First, it pulls up dirt with the roots, turning it over, then the dozers themselves are tearing up the ground and compacting the soil.
“They’re creating so much loose soil that is very vulnerable to erosion,” Coles-Ritchie said. “So the soil and seeds get eroded off that landscape.”
Since 2019, 106 Forestation has roller felled hundreds of acres of private and state land on the Tavaputs. Officials now hope to replicate these efforts across the state, including public land overseen by the U.S. Forest Service.
But there’s a problem with that. Any fuel reduction treatments — whether it’s prescribed fire, conventional thinning or bulldozers — on national forests require analysis under the National Environmental Policy Act (NEPA), which can delay the implementation of a project by a year or more and increase costs.
“That’s a time frame a lot of people in private industry have a hard time dealing with,” DeRose said. “The impetus here is you can treat more acres faster.”
Atlantis would use the current $500,000 appropriation to pursue congressional action that would clear a path for roller felling, possibly by exempting such treatments from NEPA requirements.
“We’ve actually been working a lot with Congress to get this scaled up,” Peay told lawmakers. “We’ve been able to do this on the lower elevation BLM lands with pinyon [and] juniper. The Forest Service is the challenge. So in the next year or two, we hope to have laws changed, so we can get on high elevation.”
In its promotional materials, 106 Reforestation likens roller felling to the natural disruptions that once rejuvenated the West’s forested landscapes by clearing out dead wood and decrepit overgrowth, thus stimulating new growth.
But compared to prescribed fire and conventional thinning, the 106 method is faster and cheaper, according to several Utah Department of Natural Resources (DNR) officials who are interviewed on the company’s videos. A four-man crew can clear up to 50 acres in a day.
“There’s only so many ways that we can influence keeping fires from becoming bad catastrophic fires, and one of those is managing the vegetation,” said Brian Cottam, then the director of DNR’s Division of Forestry, Fire and State Lands. “The 106 process is a really good tool that can meet these objectives.”
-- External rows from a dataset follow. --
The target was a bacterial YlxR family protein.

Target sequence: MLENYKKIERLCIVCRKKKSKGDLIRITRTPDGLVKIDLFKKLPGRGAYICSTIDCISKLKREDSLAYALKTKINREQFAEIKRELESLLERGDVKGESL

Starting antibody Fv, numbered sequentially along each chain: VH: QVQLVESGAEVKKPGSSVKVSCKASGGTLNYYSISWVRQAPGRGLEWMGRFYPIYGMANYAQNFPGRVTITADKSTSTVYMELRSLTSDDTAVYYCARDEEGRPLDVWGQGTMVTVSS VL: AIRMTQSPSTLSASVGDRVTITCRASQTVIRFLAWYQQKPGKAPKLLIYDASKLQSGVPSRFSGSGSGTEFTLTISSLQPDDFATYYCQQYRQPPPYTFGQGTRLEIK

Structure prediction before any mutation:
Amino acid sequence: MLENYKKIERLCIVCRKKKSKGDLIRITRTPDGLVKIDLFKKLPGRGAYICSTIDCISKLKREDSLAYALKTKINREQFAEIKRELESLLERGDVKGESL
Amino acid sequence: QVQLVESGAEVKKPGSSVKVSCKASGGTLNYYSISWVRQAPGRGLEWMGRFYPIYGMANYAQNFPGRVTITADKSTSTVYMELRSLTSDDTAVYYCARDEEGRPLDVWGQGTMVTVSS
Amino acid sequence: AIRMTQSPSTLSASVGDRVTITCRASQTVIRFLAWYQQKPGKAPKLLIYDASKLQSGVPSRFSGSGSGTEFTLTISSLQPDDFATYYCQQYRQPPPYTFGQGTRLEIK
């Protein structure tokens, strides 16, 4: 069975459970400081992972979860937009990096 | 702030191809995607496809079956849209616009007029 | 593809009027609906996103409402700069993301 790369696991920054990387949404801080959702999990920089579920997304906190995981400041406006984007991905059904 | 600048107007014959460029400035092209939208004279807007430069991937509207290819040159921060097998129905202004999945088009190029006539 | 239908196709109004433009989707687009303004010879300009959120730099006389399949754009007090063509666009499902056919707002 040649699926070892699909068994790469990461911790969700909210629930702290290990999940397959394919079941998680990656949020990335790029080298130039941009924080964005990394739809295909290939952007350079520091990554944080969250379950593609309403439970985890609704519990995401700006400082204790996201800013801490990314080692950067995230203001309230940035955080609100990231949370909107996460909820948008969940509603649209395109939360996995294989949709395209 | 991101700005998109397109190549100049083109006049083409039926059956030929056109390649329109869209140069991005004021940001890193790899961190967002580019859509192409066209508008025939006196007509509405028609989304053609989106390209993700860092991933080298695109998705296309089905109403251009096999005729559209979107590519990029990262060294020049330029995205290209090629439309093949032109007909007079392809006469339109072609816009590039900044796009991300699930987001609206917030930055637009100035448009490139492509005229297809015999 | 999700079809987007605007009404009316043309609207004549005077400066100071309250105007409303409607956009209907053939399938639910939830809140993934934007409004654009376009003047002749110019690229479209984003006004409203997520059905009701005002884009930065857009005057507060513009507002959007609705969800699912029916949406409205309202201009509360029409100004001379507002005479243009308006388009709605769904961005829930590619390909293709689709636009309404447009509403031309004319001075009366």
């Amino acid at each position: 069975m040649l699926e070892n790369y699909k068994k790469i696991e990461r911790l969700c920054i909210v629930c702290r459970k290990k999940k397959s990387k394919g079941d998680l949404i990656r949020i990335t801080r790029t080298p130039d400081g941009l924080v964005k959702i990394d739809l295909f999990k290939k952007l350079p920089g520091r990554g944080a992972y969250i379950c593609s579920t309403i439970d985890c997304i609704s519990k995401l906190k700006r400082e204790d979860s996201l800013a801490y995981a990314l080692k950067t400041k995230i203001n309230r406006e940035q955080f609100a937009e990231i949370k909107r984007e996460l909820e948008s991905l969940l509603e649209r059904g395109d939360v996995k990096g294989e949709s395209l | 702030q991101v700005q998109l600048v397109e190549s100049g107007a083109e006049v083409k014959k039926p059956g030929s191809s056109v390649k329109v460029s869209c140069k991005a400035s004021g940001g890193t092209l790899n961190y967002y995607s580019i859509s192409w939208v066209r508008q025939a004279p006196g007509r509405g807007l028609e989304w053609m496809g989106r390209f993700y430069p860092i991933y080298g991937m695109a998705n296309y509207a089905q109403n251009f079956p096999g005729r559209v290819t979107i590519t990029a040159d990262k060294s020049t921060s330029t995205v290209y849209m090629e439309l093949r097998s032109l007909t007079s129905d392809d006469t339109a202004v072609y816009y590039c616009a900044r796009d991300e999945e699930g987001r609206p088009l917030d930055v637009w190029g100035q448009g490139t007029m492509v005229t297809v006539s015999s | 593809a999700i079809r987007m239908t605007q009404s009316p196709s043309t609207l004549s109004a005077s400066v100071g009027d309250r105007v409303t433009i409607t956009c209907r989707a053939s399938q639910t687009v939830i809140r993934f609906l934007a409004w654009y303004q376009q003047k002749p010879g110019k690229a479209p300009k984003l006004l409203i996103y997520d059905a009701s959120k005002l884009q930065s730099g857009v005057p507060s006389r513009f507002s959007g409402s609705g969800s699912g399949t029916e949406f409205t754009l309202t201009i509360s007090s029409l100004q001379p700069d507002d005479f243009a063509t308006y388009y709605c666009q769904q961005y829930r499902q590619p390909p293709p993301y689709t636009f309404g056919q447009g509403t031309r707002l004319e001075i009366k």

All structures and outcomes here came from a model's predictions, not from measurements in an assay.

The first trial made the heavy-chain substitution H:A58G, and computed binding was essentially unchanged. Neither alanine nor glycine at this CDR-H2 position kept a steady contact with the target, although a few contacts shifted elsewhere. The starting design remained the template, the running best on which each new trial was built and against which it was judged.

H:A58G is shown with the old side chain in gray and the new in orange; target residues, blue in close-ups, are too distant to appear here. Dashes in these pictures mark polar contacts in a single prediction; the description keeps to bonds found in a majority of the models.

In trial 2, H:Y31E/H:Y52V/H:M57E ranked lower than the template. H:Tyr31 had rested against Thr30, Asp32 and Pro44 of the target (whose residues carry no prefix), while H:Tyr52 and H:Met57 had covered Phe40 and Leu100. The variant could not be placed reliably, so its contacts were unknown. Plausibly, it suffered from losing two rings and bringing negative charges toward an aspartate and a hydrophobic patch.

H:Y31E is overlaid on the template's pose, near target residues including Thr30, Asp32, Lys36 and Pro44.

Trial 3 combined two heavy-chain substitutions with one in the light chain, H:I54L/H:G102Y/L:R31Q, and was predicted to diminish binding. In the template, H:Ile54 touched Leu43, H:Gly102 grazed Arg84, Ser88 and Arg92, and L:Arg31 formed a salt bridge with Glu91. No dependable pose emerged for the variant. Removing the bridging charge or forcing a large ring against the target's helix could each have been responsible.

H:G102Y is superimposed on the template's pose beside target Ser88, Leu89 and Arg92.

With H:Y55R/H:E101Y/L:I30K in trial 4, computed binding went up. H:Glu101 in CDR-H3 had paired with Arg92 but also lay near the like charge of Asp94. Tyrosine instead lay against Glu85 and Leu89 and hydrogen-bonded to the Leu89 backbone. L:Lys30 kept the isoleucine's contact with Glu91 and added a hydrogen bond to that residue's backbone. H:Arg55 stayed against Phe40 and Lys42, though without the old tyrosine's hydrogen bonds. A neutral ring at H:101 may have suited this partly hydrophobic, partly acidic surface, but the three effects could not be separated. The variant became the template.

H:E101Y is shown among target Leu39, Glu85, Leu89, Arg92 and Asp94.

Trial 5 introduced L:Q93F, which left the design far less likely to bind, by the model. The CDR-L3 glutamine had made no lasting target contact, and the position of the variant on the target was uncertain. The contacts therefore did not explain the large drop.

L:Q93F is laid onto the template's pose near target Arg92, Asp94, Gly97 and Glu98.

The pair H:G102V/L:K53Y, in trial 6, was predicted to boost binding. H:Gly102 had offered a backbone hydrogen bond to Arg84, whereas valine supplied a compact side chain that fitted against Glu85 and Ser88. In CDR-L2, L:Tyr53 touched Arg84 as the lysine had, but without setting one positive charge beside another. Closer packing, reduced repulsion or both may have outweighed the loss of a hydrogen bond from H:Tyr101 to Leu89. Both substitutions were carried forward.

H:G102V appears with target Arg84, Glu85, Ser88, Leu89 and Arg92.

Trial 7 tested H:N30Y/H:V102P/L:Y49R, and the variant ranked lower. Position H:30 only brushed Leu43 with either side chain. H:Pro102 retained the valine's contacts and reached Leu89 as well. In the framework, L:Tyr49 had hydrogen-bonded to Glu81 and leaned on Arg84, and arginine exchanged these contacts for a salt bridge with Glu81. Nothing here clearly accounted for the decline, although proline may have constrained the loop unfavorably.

He said the state funding was needed to show roller felling can work for improving forest health and reducing wildfire risk. Cottam later left the Utah DNR to work for 106 Reforestation as its director of natural resource management and governmental affairs.
“My staff is pretty intrigued with what’s going on up there, both foresters we’ve had on the ground, but certainly the fire folks because they’re seeing how quickly fuels can be reduced,” Cottam said in the video. “We say we need to increase pace and scale [of forest restoration]. Well then, we’ve got to be receptive to those that want to offer a different way of doing it.”